「贅沢言うな」という母に反発……結婚は妥協なのか
結婚はしたいけど妥協はしたくない。そんなアラサー女性が母親に投げつけられたひと言に思い悩んでいる。結婚は妥協の産物なのか、どこまで自分を貫くのか、悩みどころだという。
恋愛はもういい、結婚したい
大学を卒業して就職して8年たつカホさん(31歳)。痛烈に「結婚したい」と思うようになったのは2年ほど前だという。
「周りが少しずつ結婚していって、30歳目前で独身なのは仲良しグループ6人のうち私ともうひとりだけ。でもその彼女は着実にキャリアを積み重ねていて、仕事が恋人というようなタイプ。仕事もそこそこ、恋愛もそこそこの私は中途半端で、もう結婚しかない、やっぱり最後は結婚でしょという気分になっていたんです」
とはいえ、当時、結婚したい相手はいなかった。20代でさんざん恋愛はしてきたものの、結婚に至る相手には巡り会えなかったのだ。
「いざ結婚となると、経済的にも安定している人がいいし、子どもができたら私はあまり働きたくないし、家だってほしい。何より私のことが大好きでいてくれる人じゃないと困る。大事にされたい、ずっと愛されたい。そう思ったんです。既婚の友人にそう言うと、『今だけだよー、そんなこと言えるの』と笑われましたけど」
友人に頼んで、いろいろな人を紹介してもらったが、相手にまだ結婚の意志がなかったりひとり語りが過ぎたりと、どの人もカホさんのストライクゾーンに入ってこない。
ついには母親に結婚したいと訴えた。カホさんの母は待ってましたとばかりに「娘の婚活」にいそしむようになった。
「母は顔が広いので、すぐに何人か候補が現れました。経済的には安定している人ばかりでしたね。公務員だったり有名企業のエリートだったり。ただ、釣書を見ているうちに、心の中で何とも納得できない気持ちが芽生えてきたんです。まるで商品を買うかのようにお互いにカタログを見て、これがいいとかあれがいいとか……。こんなことをしないと結婚できないのかと悲しくなりました」
それが見合いというものだと母親に説得された。結婚を前提にしているのだから、条件が合う人のほうがいいでしょ、と。カホさんも理屈ではわかっているのだ。だからそのうちの何人かと会ってみた。
どこで妥協するのか
経済的に安定していても、一緒に生活していくのだから相性というものがある。
「恋愛感情は持たなくてもいい、だけどこの人となら一緒に暮らしていけるという確信はほしいですよね。でも会った人たちは、みんなどこかピントがはずれていた。結婚してやってもいいけどという態度の人もいれば、『女性とはつきあったことがないんです』という人も。30代になって一度も女性とつきあったことがなくていきなり結婚というのもどうなんだろうと考えてしまって」
2カ月の間に5人ほど会ったところで彼女はすっかり疲れ果ててしまった。母は何が不満なのかと彼女に詰め寄ってきた。
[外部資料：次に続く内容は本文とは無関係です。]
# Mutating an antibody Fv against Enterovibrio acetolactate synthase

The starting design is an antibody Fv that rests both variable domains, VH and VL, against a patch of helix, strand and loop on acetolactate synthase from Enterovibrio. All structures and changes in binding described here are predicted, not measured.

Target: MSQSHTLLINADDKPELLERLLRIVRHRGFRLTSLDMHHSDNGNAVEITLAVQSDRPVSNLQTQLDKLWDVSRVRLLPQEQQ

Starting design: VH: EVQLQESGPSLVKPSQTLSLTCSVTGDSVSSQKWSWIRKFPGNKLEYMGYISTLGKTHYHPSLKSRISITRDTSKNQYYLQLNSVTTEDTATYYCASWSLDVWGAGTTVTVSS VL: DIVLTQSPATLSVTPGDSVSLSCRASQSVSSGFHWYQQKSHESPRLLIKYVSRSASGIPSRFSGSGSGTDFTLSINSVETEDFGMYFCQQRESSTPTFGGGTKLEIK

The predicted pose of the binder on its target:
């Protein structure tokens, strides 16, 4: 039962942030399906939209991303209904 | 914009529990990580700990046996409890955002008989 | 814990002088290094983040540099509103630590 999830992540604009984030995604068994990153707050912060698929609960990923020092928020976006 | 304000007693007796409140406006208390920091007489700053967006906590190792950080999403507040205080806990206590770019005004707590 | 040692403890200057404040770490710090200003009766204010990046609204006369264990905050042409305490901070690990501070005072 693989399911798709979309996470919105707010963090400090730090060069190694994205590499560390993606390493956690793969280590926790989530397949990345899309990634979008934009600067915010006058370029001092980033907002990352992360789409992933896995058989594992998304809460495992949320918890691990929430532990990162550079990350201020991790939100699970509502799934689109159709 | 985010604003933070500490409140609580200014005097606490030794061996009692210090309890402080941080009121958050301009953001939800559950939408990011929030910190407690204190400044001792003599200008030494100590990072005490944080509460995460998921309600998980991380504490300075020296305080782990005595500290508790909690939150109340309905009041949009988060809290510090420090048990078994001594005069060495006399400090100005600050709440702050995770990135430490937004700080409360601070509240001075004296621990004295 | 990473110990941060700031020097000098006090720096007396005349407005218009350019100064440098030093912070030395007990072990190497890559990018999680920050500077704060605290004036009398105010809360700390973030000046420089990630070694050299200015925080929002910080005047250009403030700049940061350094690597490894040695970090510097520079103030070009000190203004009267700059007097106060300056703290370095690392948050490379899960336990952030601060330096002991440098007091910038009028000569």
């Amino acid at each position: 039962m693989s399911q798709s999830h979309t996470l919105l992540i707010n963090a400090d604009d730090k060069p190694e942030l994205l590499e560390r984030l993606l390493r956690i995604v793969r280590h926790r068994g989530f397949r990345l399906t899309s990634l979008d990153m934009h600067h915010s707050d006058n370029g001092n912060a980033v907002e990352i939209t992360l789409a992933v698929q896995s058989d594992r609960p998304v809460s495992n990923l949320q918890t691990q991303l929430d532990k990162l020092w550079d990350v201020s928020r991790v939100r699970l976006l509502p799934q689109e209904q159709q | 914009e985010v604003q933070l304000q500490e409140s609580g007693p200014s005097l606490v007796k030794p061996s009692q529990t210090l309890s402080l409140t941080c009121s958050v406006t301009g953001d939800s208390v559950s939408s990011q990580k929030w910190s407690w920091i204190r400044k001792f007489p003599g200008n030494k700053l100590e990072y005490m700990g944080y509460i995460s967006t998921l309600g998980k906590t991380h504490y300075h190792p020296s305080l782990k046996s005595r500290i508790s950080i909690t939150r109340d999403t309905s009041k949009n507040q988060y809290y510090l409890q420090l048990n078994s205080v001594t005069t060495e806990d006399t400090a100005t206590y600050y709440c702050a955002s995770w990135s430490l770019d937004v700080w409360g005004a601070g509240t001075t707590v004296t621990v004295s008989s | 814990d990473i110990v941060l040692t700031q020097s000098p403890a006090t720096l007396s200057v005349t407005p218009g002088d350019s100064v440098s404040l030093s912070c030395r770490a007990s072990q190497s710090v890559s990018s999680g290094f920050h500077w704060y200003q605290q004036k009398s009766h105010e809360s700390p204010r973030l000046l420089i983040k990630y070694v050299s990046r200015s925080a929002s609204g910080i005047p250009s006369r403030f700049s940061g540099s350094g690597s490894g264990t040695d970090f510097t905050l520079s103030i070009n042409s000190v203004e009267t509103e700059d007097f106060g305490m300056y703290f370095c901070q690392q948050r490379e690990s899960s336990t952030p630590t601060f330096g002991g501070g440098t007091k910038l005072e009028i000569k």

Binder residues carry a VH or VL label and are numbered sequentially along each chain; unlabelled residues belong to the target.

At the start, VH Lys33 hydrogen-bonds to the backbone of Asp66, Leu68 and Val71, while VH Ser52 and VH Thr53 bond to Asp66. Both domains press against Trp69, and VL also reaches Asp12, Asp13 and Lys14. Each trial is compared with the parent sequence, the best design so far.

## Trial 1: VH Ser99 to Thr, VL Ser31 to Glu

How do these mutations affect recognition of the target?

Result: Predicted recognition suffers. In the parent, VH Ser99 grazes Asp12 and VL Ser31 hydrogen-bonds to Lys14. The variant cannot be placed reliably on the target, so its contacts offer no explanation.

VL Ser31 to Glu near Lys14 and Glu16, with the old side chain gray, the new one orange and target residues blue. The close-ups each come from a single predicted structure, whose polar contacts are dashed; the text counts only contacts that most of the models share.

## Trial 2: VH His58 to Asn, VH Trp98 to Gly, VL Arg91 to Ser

「母の言い分としては経済的に安定していて家庭を作る気があるのなら、それでじゅうぶんだと。相性なんてそのうち合ってくるものだというんですよね。母自身は恋愛結婚なのに(笑)。そう言ったら、『恋愛結婚だからうまくいかなかったの。結婚なんて条件だけで決めたほうが、あとから情がわいてくるの』と」
その後も数人と会ったが、会えば会うほど「結婚って何?」と疑問がわいた。恋愛感情を無視して結婚して、子どもができて。そこに何の意味があるのだろう、と考えるようになってしまったのだ。
「すると母は、『あんたが贅沢言える立場じゃないのよ』って。30歳を過ぎていて美人でもないくせに何を言っているのかと罵倒されました。父がこそっと『結婚だけが人生じゃないから』と言ってくれたので救われましたけど。父も母には苦労させられてきたんだなと初めて父の気持ちがわかった」
どこまで恋愛感情を封印すればいいのか、どうやって相性を見抜いたらいいのか、そしてそもそも結婚とは何なのか。カホさんの逡巡は今も続いている。